Bedford Avenue Entrances to Reopen at the Nostrand A/C, Elevators Coming Too

Originally published in The Bklyner

Work has begun to reopen the Bedford Avenue entrances to the Nostrand Av A/C subway station that were closed some 30 years ago in response to high crime, MTA informed us yesterday. The station is also slated to receive elevators as part of the 2020-24 MTA capital plan to make it accessible.

This is not the first time the community has had to fight for the entrances to be reopened.

The Bedford Avenue entrances were opened for rush-hour commuters in 1950s, to ease overcrowding and provide easy access to Bedford Avenue. The community had advocated for over a decade to open the entrances that were constructed yet boarded up since the station was completed in 1936, papers reported at the time. By 1981, MTA listed the station as one of the most deteriorated in the system, the entrances were closed again soon after, and the passageway was closed as one of 15 across the city to following a horrific rape in 1991 at a Manhattan station.

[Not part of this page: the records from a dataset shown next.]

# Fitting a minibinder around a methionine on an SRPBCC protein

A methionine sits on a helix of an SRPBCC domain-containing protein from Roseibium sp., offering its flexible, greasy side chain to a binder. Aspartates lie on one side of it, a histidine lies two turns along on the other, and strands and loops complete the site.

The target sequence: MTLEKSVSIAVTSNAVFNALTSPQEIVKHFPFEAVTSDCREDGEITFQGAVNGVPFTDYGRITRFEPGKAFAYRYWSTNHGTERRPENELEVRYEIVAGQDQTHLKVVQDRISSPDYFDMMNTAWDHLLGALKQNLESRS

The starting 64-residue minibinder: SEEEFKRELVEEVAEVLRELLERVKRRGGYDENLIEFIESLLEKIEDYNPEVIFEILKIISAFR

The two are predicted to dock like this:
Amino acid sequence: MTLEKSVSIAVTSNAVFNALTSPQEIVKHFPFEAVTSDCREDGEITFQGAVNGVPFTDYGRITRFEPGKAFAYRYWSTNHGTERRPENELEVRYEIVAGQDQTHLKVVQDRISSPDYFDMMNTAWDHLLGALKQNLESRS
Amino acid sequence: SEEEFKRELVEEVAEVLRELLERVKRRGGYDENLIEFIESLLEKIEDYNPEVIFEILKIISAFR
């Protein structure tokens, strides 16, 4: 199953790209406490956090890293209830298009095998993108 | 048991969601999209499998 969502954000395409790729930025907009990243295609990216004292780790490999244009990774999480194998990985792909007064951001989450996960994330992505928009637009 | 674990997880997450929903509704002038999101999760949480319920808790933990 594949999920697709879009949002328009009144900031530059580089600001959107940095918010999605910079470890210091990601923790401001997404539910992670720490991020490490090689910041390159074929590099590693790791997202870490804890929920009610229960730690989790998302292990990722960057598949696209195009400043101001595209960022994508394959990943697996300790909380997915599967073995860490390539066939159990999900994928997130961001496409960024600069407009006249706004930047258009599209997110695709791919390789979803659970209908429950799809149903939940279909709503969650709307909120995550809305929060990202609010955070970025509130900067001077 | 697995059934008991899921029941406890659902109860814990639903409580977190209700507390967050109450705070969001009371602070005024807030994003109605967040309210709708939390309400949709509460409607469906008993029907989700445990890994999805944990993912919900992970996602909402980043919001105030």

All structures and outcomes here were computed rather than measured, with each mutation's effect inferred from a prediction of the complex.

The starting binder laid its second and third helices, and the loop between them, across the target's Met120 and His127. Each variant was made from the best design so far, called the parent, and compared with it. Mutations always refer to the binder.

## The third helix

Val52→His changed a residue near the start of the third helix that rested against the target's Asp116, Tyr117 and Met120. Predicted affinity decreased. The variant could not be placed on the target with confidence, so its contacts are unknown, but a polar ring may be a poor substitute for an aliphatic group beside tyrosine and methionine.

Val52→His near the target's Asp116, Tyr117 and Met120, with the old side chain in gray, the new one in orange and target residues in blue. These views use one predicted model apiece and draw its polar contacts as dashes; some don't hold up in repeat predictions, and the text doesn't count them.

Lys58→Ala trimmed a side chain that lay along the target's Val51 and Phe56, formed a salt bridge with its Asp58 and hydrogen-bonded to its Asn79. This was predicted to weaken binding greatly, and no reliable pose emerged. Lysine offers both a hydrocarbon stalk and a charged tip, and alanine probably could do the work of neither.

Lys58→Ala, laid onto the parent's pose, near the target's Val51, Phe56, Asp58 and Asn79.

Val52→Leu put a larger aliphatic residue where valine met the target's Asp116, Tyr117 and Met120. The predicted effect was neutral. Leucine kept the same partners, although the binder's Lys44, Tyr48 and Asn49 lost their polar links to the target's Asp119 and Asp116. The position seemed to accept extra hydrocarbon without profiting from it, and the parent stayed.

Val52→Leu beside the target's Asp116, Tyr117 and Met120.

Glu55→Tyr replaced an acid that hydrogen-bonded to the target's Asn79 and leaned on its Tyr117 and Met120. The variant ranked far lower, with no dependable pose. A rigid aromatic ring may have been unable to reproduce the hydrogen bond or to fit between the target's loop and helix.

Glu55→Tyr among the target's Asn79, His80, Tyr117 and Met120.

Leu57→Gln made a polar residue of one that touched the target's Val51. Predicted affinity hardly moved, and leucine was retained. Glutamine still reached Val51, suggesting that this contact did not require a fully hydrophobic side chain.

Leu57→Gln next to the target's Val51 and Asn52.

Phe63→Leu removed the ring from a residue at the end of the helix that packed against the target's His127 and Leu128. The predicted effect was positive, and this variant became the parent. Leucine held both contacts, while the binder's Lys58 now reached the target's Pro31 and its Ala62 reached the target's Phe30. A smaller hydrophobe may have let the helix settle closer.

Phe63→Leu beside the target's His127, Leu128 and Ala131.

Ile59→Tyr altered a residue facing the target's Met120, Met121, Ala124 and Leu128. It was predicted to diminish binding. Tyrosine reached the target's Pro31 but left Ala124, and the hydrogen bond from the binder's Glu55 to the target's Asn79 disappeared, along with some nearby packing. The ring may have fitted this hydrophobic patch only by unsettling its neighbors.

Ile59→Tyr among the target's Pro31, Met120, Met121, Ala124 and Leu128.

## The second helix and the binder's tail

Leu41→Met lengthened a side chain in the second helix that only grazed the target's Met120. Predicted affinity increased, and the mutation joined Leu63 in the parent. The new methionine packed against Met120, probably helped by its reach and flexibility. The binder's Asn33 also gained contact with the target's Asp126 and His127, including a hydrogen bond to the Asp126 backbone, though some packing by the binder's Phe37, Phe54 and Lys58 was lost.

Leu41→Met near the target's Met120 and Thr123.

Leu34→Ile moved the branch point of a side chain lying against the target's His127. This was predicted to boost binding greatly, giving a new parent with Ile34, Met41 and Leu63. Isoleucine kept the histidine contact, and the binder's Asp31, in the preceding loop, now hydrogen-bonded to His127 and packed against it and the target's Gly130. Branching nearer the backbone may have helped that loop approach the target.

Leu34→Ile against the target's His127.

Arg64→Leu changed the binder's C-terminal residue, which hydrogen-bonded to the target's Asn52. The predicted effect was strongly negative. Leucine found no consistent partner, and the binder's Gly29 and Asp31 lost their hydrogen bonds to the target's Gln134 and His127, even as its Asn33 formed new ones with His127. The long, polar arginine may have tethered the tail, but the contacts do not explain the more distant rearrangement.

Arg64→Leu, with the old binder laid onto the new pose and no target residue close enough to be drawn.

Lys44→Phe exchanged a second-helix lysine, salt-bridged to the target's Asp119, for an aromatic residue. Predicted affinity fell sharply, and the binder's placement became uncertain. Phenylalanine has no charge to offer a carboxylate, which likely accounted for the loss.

Beverly Dolinsky, then director of the M.T.A.’s Permanent Citizens Advisory Council, an advocacy group representing subway and bus riders, told The New York Times in March of 1991 that the move would help increase the sense of safety.

“Although it may be inconvenient for some people to walk the long way around,” Ms. Dolinsky said, “I think most riders won’t mind because of the increased feeling of safety.”

Ebony, who has been using the station since she was in high school decades ago but did not wish to be photographed, remembers when the old Nostrand Avenue Station entrance on Bedford Avenue was still open. It was “awful,” she said. She remembers the old passageway which once connected the Fulton Street entrance with the Bedford Avenue entrance the MTA plans to reopen. It was a regular hangout for the homeless community, she said. 

“You’re raised here — you’re taught not to go in that way,” even though it was more convenient for her and her family at the time. It felt “sketchy,” and “dark,” she said.